Ichi Ban was second across the line and second overall, less than two minutes away on corrected time from backing up her 2019 overall win.
The six TP52s closely followed in the fully-crewed IRC standings, with David Doherty’s Matador third ahead of Matt Donald/Chris Townsend’s Gweilo (the 2020/21 Audi Centre Sydney Blue Water Pointscore champion), Gordon Ketelbey’s Zen, Seb Bohm’s Smuggler, Sam Haynes’ Celestial and Craig Neil’s Quest.
Seb Bohm, owner/skipper of Smuggler said: “It was great to be out there again. The boat was very well prepared.
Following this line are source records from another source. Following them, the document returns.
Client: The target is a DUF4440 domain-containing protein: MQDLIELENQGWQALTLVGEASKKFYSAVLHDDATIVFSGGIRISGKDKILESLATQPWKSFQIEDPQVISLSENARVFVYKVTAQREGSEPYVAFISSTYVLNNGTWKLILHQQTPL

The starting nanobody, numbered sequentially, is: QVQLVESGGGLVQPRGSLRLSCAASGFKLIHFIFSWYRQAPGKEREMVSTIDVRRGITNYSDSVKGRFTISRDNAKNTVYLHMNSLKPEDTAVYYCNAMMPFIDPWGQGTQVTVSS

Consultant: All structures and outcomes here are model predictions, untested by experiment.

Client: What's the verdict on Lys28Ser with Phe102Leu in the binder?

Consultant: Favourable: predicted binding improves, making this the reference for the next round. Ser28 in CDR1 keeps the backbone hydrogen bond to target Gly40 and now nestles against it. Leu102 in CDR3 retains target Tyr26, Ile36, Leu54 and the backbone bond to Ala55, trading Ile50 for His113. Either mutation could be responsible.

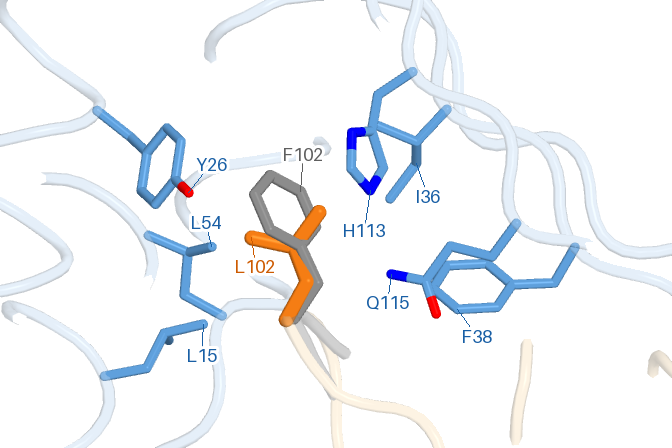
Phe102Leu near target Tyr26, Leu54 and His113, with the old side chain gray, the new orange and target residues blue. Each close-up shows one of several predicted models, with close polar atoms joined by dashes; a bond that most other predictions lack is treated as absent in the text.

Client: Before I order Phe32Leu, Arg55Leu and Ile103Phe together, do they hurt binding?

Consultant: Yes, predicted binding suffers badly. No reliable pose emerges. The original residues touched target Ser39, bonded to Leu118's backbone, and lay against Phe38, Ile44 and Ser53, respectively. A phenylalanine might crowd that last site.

“We had a great downwind run, then it was a bit of a bash back, but we kept up with the big boys.
“We’re very pleased with the result, we loved being out there again.”
Rob Aldis’ DK46 Khaleesi, Mark Griffith’s DK46 Old School Racing and Mark Spring’s Beneteau 45 Highly Sprung were the nearest fully-crewed challengers on IRC. Highly Sprung claimed PHS honours.
After more than 17 hours of racing, the battle for line honours in the Two-Handed Division came down to just two minutes.
It was 0303hrs when Salt Shaker crossed the line, with Disko Trooper_Contender Sailcloth just over two minutes behind.
Disko Trooper stayed close enough to claim the overall win on IRC, ahead of another J99, Rum Rebellion (Shane Connelly and Graeme Dunlop).
Peter Franki, owner/skipper of Salt Shaker, was pleased to be part of a competitive race.
“We got a pretty good start, we got out of the Harbour ok,” he said.
“Disko Trooper was in front of us at that stage and they were our main challenger, but we had a lovely sail down to Flinders Islet.
“It was a nice sail back up in varied conditions – the maximum wind speed we had was around 25 knots and it was mostly NNE.
“It was quite a scenic trip up the coast. We came right in close to Port Hacking at night, then short tacking up the coast between Port Hacking and Sydney was quite tiring.
“We were tacking every six or seven minutes, I guess. We made a couple of big gains and a couple of big losses.
“But I had a great co-pilot, Drew Jones, and the competition was keen but very friendly. It’s great to see so many people embracing this new dimension to sailing.”
The Bird Island Race on Saturday 13 November will be the second race of the Audi Centre Sydney Blue Water Pointscore.